In a landscape saturated with self-help platitudes, Anne Helen Petersen offers a radical alternative: the idea that our survival depends not on individual grit, but on the deliberate construction of a "kin" network that functions as a safety net. This piece moves beyond the abstract desire for community to provide a practical, structural framework for how to build it, arguing that the modern obsession with professional success has actively dismantled the very relationships we need to weather life's inevitable crises.
Redefining the Safety Net
Petersen opens by grounding the conversation in a stark reality: over 42 million people in the United States rely on federal food assistance, a number poised to swell as government support falters. Yet, rather than dwelling solely on policy failure, she pivots to a personal and cultural solution. She writes, "One of the recurring themes of this newsletter is figuring out how to take care of each other in a society that valorizes self-sufficiency above all else." This framing is crucial because it identifies the cultural barrier preventing mutual aid: the belief that needing help is a failure of character rather than a human condition.
The author introduces Sophie Lucido Johnson's concept of "kin" as a vital linguistic and social tool. Petersen explains that kin are "the people in your life to whom you're deeply bound through all things; and who are essential for your individual and collective survival." This definition is powerful because it bridges the gap between the casualness of friendship and the obligation of family. It creates a category for the people who would answer a 3 a.m. call, or who have seen you at your worst and stayed. By naming this role, the piece argues we make the invisible visible, allowing us to prioritize these bonds with the same intentionality we bring to our careers.
"New Relationship Energy is a spark, but it's not an engine. We're sustained by tending and returning, building and staying."
The Mechanics of Care
The commentary shifts to the practical mechanics of maintaining these bonds, dismantling the romanticized notion that relationships should run on novelty alone. Petersen highlights Johnson's distinction between the dopamine-fueled high of new connections and the steady work of long-term care. "New Relationship Energy is that incredible, druggy feeling you get when you start dating someone new... fueled by novelty and uncertainty," she notes, before pointing out that our brains cannot sustain this chemically. The argument here is that true resilience comes from the "messy, unfun, frayed-edges parts" of relationships, not the curated highlights.
This leads to the concept of "lateral communication," a non-hierarchical approach where no single relationship holds a monopoly on one's emotional life. Petersen writes, "Thinking of relationships as lateral allows you to shift your priorities as necessary. Sometimes, you have to prioritize relationships with people at work; other times, your closest friends need to be your priority." This is a direct challenge to the traditional model where a romantic partner is expected to be the sole source of emotional support. By distributing the load, we create a more robust network capable of withstanding stress.

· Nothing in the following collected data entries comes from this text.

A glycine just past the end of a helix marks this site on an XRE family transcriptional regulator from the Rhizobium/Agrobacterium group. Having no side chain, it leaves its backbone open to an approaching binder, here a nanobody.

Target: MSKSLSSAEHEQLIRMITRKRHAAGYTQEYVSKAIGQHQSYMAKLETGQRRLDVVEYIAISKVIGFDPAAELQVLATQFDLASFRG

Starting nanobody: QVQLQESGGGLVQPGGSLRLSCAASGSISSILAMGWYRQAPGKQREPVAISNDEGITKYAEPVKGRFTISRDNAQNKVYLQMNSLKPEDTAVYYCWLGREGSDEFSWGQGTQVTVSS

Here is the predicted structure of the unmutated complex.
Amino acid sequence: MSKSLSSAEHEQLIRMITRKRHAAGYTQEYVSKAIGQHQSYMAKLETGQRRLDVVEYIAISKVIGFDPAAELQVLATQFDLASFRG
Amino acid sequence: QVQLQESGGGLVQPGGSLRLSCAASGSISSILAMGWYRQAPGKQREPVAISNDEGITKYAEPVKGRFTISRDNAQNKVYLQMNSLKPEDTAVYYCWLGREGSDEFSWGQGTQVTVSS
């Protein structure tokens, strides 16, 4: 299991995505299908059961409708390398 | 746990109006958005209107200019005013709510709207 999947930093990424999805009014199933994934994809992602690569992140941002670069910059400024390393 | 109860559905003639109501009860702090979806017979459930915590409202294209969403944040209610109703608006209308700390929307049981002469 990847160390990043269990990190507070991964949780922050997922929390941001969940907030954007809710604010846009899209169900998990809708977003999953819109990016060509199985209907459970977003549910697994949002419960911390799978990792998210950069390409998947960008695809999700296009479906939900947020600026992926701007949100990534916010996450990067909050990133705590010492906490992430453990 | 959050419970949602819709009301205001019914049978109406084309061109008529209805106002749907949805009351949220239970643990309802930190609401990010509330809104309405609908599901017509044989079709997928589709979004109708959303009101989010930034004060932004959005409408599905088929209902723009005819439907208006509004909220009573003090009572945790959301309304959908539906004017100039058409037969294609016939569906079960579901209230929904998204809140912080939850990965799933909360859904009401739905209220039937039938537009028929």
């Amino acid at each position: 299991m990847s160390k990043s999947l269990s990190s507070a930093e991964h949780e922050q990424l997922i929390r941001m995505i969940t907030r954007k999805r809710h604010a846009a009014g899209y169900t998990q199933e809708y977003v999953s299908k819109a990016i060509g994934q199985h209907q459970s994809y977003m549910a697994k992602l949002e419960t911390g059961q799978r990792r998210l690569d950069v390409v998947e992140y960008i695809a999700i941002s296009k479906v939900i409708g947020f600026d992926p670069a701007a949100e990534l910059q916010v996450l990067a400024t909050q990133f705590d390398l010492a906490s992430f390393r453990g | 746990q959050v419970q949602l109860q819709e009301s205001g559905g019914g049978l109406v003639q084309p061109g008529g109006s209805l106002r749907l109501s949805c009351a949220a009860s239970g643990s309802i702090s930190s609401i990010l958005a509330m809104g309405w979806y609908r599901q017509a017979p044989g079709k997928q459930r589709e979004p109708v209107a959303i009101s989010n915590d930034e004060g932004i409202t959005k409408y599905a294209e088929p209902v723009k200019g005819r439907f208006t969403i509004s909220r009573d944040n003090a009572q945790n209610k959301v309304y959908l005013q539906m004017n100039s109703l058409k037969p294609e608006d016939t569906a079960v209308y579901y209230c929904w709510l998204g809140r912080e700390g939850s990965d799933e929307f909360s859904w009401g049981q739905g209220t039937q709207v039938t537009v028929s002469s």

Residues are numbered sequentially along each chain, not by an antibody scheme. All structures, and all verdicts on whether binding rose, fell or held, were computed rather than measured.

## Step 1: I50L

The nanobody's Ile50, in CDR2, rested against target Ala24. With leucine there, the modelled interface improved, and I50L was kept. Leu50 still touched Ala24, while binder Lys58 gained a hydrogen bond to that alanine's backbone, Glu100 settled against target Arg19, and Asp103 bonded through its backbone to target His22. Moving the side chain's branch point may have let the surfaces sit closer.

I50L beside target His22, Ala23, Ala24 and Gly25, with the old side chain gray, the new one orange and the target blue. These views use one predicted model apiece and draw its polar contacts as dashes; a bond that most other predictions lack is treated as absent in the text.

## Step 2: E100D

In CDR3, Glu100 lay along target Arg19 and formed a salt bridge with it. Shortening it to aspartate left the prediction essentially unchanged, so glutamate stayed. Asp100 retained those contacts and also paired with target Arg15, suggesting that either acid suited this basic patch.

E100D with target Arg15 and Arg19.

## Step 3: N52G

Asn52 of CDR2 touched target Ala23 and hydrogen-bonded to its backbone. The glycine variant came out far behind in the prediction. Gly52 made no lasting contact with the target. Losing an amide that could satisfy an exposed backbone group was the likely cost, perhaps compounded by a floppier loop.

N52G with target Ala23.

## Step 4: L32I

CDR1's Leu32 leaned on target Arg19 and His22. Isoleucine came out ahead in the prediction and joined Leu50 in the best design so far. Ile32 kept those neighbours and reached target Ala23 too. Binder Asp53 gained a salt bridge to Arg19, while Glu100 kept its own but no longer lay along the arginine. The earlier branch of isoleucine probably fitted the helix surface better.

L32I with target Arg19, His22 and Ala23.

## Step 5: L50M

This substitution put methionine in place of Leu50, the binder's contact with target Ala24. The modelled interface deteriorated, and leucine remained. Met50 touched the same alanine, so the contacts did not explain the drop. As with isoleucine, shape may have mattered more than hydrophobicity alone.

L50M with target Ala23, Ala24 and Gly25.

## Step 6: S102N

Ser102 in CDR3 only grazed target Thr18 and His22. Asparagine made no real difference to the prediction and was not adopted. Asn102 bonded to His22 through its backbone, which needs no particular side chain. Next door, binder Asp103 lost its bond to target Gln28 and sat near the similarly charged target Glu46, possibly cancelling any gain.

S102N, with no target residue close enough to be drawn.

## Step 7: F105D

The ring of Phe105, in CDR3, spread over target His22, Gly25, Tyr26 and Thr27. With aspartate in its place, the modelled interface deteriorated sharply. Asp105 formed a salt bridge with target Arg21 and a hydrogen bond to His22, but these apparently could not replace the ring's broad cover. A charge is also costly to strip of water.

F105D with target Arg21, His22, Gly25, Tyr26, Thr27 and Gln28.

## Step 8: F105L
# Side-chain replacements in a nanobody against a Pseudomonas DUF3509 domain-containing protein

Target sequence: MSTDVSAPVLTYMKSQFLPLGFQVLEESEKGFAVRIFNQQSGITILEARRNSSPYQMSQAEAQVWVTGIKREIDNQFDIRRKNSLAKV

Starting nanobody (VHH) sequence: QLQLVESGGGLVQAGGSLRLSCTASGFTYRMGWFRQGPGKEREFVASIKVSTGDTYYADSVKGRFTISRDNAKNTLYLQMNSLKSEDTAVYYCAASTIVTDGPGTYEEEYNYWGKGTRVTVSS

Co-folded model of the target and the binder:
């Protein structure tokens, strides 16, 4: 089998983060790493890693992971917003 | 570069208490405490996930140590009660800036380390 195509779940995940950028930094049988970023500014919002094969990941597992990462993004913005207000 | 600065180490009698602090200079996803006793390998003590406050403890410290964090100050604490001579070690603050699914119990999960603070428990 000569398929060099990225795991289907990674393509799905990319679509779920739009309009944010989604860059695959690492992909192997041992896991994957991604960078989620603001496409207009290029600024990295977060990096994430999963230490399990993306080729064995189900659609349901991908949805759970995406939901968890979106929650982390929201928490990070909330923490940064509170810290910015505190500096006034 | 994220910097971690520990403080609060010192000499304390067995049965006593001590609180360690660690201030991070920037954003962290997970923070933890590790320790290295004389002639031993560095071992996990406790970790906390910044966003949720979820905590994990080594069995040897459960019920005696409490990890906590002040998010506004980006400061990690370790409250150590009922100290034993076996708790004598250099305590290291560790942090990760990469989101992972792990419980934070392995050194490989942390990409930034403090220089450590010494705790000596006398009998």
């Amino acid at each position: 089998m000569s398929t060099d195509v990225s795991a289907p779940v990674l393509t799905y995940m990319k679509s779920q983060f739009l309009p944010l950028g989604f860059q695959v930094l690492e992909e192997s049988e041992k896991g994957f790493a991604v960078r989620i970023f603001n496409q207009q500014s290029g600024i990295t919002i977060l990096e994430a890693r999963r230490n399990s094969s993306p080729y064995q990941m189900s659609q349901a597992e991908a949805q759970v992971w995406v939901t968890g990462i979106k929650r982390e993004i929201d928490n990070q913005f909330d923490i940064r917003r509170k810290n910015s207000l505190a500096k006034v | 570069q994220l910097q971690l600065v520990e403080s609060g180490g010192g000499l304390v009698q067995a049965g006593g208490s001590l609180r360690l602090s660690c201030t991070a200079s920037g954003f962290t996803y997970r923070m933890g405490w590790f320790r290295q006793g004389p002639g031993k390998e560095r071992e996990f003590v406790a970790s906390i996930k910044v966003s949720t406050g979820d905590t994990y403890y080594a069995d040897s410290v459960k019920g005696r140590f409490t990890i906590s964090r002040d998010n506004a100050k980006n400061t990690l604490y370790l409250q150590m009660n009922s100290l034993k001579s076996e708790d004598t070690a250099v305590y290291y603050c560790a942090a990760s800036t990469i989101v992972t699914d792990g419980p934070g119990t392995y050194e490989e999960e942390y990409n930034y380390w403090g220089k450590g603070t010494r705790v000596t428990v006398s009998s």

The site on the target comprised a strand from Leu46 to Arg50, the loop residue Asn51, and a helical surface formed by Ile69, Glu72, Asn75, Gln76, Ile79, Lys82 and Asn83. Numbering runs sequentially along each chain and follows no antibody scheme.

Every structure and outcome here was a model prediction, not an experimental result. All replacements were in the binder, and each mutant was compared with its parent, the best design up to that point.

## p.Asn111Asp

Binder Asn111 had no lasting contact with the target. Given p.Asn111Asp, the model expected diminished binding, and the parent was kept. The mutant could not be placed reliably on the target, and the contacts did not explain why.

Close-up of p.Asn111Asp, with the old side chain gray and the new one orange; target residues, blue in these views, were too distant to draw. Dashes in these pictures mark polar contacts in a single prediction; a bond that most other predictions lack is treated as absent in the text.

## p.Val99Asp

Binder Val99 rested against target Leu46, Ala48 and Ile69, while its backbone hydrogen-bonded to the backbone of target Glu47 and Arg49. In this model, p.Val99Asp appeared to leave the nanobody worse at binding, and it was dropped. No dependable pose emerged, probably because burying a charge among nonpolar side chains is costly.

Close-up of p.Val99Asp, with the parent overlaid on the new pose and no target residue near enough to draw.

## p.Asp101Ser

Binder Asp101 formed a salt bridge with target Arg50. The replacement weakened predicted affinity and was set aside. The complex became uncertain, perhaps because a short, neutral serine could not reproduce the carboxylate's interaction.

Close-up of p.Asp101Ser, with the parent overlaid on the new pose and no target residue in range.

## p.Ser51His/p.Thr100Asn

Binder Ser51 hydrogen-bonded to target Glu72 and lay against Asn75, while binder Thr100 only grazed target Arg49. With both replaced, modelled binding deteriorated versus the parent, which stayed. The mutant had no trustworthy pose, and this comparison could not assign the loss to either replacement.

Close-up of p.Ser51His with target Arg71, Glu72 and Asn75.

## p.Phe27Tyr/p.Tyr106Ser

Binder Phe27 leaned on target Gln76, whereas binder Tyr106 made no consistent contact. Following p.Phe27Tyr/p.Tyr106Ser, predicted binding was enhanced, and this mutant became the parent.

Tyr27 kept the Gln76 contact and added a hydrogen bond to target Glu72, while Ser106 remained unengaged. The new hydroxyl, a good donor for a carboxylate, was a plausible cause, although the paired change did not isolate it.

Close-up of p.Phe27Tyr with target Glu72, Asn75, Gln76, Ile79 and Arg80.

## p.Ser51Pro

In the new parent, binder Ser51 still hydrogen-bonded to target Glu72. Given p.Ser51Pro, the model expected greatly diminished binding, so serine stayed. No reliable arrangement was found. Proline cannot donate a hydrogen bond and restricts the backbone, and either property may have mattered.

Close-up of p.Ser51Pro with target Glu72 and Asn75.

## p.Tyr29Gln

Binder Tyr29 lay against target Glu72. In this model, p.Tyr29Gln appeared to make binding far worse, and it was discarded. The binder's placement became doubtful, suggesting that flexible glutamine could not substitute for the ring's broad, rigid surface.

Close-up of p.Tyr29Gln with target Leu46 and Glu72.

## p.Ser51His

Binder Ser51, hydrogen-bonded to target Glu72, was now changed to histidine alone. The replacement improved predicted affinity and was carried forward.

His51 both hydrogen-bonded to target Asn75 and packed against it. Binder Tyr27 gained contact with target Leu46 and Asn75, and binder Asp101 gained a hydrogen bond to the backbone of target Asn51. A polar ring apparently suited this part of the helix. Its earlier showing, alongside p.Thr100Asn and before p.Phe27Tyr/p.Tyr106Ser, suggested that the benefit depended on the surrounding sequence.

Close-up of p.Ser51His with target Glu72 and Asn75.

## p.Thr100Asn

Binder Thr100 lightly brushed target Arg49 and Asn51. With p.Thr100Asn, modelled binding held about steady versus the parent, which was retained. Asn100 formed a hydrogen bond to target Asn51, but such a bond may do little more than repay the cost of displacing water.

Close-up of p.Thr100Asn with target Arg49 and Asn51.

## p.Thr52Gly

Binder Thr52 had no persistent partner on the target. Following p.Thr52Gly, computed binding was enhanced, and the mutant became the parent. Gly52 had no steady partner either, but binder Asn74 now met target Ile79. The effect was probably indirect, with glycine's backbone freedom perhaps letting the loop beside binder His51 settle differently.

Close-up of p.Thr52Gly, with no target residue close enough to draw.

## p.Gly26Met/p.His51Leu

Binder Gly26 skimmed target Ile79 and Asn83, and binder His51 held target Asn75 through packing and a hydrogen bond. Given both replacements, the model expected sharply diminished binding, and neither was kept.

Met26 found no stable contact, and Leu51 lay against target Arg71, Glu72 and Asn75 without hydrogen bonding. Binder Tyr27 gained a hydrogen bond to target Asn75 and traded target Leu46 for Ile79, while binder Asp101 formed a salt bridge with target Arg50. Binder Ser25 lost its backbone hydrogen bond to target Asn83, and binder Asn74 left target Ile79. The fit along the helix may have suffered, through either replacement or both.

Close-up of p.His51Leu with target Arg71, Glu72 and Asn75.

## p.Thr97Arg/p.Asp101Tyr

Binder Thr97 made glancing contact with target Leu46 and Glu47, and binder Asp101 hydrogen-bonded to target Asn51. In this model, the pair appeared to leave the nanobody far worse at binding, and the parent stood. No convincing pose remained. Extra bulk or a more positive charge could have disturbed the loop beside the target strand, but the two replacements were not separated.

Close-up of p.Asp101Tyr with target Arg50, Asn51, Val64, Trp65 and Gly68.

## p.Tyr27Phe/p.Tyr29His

Critics might argue that this level of intentional communication requires a degree of emotional bandwidth and time that many working-class individuals simply do not possess. The suggestion to "notice who feeds what in you" assumes a level of leisure and introspection that is often a luxury. However, the piece counters this by suggesting that the alternative—trying to do everything alone—is ultimately more exhausting and unsustainable.
The Cost of Professionalization
The piece concludes with a poignant reflection on how modern institutions, particularly higher education, have trained a generation to prioritize career trajectories over community building. Petersen and Johnson recall their college days, noting a stark contrast between the "proximity, casualness, play, community" they valued and the "bourgeois career trajectories" they were funneled into. "We used to say that we worked really hard and played really hard, and then after graduating, we mostly just....worked really hard," Petersen observes.
This institutional shift has had lasting consequences. The pressure to professionalize early has eroded the capacity for "rest," which Petersen defines not as inactivity, but as "finding ease and choosing to rest in others." She admits her own struggle to ask for help, even when sick, noting that "childcare still feels like a bridge too far to ask for on a whim." This vulnerability underscores the central thesis: we have been conditioned to believe that asking for help is a sign of weakness, when in reality, it is the mechanism that holds society together.
"Life does not have to be as hard as you were taught it has to be. Most of life is not actually an emergency."
Bottom Line
The strongest element of this piece is its refusal to treat community building as a vague aspiration; instead, it offers a structural critique of how we organize our lives and a specific vocabulary for fixing it. Its primary vulnerability lies in the assumption that individuals have the agency to restructure their social circles without addressing the systemic economic pressures that leave them too exhausted to do so. Ultimately, the argument serves as a necessary corrective to the myth of self-sufficiency, reminding readers that resilience is a collective project, not an individual achievement.